Henry Ford, Ferdinand Porsche ou Ettore Bugatti étaient sans doute loin d’imaginer que les calèches motorisées qu’ils ont conçues seraient un jour capables de freiner automatiquement devant un piéton, tout en dosant la puissance de freinage pour ne pas déraper. On ne connaît pas encore toutes les évolutions des 10 ou 20 prochaines années mais, pour moi, une chose est sûre : les automobiles resteront très diverses. Certaines seront utilitaires, d’autres faites pour le plaisir ; certaines seront petites, d’autres plus imposantes ; certaines miseront sur l’élégance, d’autres sur des lignes sportives. Après tout, pourquoi achète-t-on toujours des vinyles, des montres analogiques, des stylos plume ? Pourquoi aime-t-on se promener ? Chaque nouvelle révolution apporte son lot d’innovations, sans pour autant effacer les plaisirs d’antan. La voiture de sport nous entraîne vers ce que nous recherchons. Un monde d’émotions, de sensations, de défis et de beauté.

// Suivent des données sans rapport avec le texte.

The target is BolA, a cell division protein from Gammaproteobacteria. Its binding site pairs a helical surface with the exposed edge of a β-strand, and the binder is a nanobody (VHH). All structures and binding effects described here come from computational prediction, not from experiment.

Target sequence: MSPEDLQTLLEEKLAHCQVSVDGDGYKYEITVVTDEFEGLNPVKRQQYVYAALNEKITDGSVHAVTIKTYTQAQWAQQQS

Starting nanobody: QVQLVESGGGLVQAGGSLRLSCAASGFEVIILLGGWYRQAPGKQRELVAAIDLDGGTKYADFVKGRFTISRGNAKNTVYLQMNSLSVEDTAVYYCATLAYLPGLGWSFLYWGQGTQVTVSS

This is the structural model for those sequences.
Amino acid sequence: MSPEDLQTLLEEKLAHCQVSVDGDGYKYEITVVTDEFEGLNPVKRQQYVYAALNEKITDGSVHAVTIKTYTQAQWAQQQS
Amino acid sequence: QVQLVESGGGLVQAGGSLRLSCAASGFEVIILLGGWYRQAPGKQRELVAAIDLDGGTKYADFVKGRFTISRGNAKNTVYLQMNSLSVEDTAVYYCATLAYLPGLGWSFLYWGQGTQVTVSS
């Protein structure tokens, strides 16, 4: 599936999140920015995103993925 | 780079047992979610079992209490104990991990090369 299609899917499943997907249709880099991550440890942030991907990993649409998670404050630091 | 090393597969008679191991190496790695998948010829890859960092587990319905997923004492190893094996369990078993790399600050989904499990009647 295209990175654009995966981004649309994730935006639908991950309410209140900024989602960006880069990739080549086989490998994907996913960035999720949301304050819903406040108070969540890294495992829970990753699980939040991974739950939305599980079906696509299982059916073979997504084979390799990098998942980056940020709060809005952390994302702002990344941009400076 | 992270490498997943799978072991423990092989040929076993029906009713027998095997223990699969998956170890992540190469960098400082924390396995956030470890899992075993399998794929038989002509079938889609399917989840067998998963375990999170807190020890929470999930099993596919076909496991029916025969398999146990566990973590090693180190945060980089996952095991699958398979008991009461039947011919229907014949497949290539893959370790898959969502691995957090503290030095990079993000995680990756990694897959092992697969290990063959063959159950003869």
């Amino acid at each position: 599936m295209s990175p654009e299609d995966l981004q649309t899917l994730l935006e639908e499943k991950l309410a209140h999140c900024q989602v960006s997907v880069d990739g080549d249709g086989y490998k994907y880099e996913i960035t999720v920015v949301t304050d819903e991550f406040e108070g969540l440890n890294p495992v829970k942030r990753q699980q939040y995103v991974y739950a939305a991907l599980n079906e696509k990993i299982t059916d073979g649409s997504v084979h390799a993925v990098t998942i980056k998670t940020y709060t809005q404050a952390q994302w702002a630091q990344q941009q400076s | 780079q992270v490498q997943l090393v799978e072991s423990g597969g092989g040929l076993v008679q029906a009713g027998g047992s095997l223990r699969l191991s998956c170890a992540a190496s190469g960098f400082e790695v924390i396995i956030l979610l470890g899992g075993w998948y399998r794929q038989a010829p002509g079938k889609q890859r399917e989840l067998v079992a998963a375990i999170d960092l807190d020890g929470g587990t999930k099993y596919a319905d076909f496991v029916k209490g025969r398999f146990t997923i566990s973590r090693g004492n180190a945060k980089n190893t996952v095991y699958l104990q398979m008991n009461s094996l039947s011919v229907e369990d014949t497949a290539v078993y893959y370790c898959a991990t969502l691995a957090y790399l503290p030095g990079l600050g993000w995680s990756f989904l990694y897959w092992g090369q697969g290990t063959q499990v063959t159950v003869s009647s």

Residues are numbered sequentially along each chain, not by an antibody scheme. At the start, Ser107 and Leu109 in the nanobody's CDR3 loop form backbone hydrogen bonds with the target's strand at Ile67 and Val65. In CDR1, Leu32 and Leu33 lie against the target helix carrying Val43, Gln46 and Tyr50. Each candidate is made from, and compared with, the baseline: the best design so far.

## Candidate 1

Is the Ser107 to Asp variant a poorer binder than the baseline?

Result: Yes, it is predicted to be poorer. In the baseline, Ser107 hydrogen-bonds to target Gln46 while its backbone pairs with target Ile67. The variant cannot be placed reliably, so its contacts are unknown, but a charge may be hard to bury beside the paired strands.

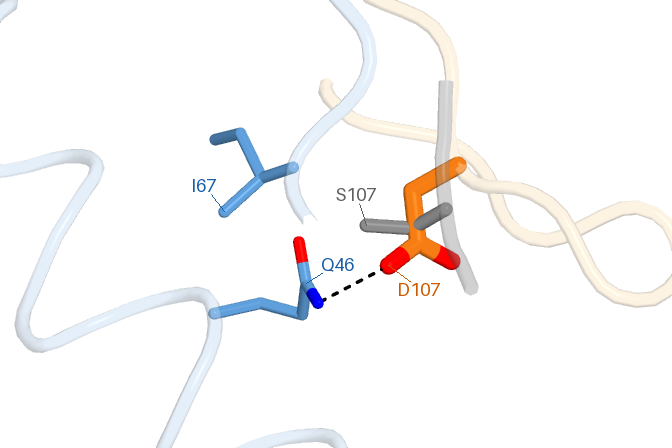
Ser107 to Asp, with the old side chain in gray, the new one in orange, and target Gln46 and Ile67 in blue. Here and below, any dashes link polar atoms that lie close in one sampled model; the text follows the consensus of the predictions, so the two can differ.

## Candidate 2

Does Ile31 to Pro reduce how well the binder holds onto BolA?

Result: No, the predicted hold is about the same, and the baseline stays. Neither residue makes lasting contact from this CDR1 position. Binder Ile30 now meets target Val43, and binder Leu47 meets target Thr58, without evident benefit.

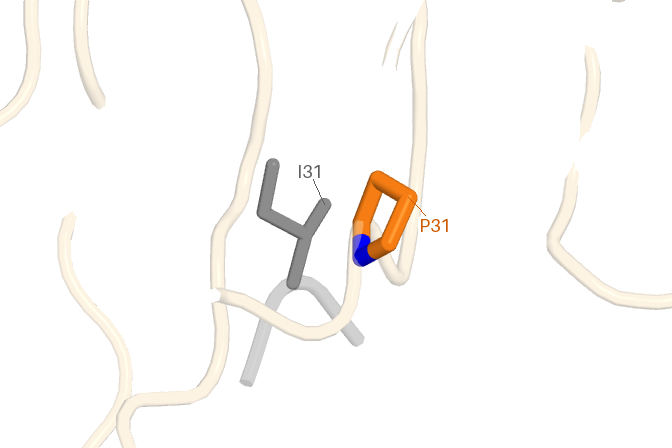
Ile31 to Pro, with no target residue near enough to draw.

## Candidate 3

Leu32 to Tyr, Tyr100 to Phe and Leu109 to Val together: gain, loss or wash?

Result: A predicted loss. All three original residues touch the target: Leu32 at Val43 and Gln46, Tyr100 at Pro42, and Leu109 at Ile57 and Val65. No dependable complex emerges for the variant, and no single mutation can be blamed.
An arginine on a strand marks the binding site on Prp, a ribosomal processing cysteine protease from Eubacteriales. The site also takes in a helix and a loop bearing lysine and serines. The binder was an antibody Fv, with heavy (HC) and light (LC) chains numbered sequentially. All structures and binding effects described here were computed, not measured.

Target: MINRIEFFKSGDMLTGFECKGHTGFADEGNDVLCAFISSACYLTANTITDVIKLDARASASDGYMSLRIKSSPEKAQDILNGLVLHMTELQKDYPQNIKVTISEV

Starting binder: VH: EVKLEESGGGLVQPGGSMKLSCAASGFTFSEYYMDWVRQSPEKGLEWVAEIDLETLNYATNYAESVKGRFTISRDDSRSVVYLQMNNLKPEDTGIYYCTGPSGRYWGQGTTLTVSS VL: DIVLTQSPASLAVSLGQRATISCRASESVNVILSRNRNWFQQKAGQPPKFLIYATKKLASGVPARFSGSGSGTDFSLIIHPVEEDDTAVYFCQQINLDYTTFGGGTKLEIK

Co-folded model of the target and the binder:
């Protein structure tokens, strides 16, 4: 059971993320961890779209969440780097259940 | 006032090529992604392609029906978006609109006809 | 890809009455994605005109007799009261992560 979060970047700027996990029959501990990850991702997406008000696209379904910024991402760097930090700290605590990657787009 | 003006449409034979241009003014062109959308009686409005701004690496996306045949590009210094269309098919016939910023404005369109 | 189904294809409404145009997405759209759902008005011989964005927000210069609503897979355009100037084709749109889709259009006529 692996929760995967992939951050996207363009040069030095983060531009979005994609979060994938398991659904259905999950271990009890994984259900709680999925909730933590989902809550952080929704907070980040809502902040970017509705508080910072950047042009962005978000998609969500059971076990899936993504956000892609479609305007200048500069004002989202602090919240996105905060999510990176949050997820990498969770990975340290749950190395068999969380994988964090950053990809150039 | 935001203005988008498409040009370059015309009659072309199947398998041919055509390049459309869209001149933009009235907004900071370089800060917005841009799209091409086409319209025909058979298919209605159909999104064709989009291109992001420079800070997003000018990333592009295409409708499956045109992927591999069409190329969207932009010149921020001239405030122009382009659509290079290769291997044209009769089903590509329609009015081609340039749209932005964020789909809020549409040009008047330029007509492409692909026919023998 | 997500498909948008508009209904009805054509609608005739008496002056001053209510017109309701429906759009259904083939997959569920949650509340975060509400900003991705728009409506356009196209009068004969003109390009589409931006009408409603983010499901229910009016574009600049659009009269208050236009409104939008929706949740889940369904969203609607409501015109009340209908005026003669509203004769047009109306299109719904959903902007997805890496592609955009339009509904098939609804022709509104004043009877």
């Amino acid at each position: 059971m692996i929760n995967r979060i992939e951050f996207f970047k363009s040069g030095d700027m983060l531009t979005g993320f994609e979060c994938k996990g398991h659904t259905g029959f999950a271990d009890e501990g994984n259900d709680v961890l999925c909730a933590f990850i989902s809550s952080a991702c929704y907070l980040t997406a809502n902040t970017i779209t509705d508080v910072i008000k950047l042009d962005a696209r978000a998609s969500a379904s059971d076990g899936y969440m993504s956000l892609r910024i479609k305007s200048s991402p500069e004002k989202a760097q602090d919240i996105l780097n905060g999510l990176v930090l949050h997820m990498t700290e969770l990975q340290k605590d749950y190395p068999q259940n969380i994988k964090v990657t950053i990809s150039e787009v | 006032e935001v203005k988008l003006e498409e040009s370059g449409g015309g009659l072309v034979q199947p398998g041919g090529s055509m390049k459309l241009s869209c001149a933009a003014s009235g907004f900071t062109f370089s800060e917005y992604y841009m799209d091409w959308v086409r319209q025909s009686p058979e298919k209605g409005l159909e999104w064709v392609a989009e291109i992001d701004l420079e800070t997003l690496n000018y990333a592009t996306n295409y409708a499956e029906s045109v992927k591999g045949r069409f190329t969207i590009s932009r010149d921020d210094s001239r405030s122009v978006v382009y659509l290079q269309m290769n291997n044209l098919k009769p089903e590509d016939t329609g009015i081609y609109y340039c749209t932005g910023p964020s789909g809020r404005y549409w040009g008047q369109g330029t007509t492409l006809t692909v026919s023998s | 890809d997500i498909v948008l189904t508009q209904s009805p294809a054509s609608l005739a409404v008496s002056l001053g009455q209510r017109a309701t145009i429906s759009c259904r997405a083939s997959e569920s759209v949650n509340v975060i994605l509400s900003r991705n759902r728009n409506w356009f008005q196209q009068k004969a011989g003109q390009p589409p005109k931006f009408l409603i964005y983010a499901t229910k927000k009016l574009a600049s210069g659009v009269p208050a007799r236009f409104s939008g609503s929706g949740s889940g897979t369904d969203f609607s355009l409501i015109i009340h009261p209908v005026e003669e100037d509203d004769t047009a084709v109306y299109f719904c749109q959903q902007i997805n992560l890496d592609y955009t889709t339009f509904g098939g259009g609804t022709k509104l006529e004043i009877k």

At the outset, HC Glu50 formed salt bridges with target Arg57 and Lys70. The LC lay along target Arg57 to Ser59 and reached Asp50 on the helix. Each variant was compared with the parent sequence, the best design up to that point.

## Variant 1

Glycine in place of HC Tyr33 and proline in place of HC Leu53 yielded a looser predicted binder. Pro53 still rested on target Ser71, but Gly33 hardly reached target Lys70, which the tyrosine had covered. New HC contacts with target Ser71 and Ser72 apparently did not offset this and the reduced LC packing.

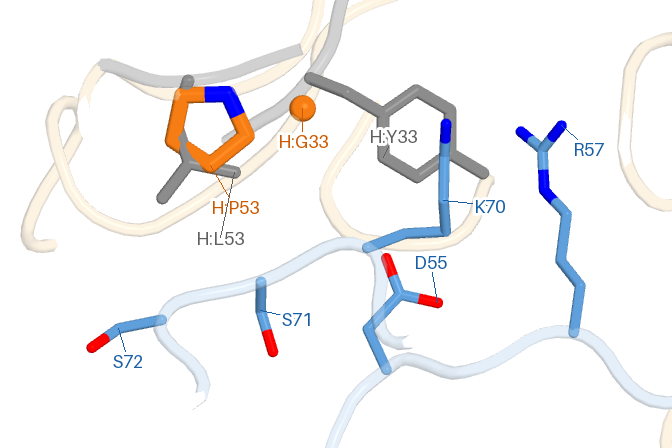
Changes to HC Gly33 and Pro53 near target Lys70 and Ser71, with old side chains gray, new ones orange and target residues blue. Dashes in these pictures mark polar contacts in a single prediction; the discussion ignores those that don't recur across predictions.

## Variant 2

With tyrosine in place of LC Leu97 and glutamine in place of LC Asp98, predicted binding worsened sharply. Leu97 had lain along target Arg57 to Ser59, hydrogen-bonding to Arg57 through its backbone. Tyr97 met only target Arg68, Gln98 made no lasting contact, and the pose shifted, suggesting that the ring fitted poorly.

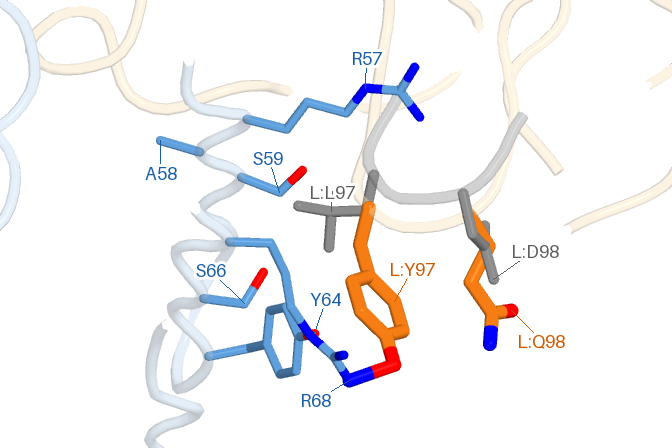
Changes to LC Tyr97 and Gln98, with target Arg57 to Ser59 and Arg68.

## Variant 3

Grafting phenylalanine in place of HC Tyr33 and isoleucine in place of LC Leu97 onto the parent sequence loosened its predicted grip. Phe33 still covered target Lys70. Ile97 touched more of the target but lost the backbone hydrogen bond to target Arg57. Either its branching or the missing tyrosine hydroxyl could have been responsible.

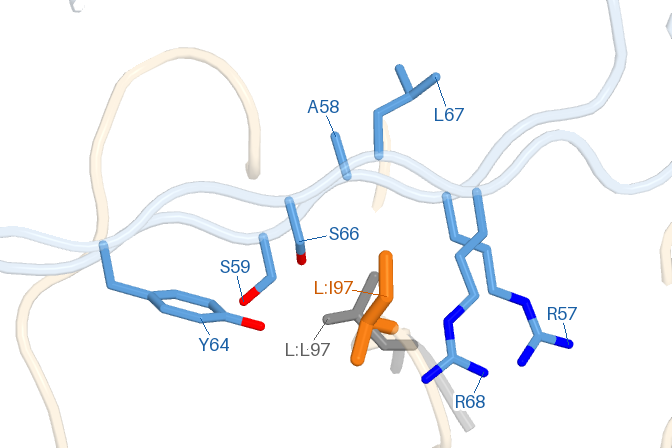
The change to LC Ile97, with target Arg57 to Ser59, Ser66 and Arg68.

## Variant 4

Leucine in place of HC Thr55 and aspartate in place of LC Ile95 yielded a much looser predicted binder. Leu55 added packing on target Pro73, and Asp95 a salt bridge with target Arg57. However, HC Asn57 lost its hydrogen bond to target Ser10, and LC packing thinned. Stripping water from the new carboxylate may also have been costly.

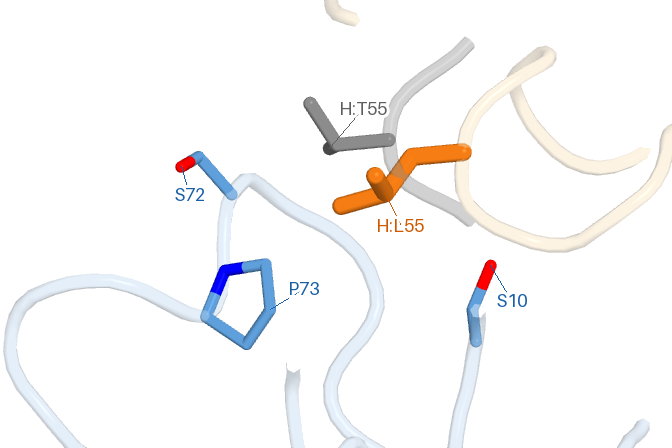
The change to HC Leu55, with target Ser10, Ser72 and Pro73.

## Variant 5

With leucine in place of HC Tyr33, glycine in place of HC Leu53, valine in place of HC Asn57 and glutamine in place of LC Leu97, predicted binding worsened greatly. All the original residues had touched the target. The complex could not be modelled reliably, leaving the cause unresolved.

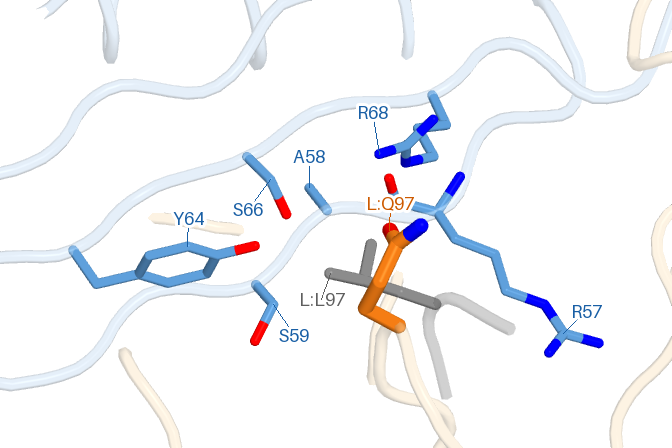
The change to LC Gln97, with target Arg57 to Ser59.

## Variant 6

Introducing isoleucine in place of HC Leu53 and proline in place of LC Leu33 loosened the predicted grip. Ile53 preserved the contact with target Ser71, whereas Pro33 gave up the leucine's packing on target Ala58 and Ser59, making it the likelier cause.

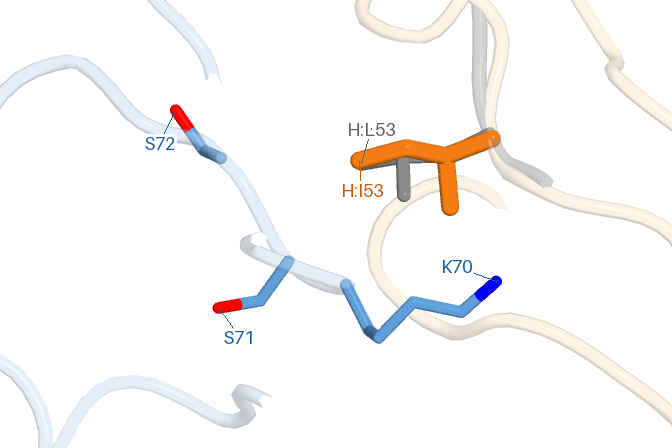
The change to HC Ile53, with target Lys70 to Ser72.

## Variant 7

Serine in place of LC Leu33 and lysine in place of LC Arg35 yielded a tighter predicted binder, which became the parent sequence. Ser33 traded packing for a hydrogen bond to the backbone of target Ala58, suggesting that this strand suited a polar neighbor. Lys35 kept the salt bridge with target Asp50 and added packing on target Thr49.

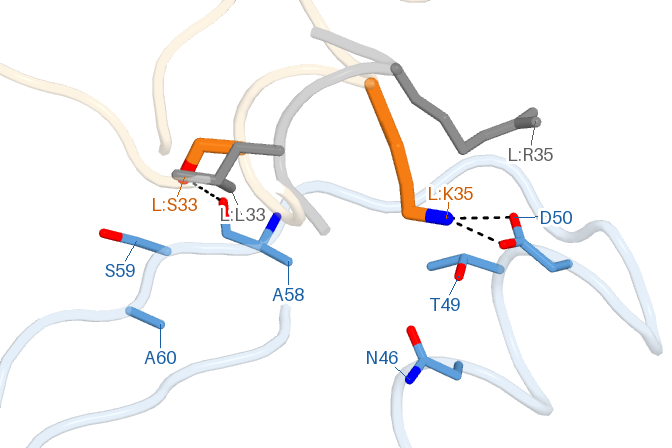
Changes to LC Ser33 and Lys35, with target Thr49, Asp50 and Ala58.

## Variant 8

À quoi ressemblera la voiture de sport de demain ? Bien des possibilités sont envisageables, mais une chose est sûre : elle sera de l’ordre de l’exceptionnel. Sa fonction s’incarnera parfaitement dans sa forme. Il s’agira vraisemblablement d’un véhicule de niveau 6, voire 7. Autonome et hyperconnecté, il saura suivre une trajectoire idéale sur un circuit en reproduisant le style de conduite de robots de course ou de pilotes célèbres. Mais, quoi qu’il en soit, cette sportive sera équipée d’un volant, pour laisser au conducteur la possibilité de reprendre le contrôle à tout moment. La voiture de sport de demain sera toujours la promesse d’une formidable puissance et son design continuera d’exprimer cette promesse. Après-demain, une Porsche sera toujours une Porsche. Une voiture dont l’ADN renferme un code bien précis : 911.

Texte Michael Mauer
Photos Stefan Bogner

Michael Mauer

Michael Mauer, 55 ans, est designer en chef de Porsche depuis 2004, et directeur du design au sein du groupe Volkswagen depuis fin 2015.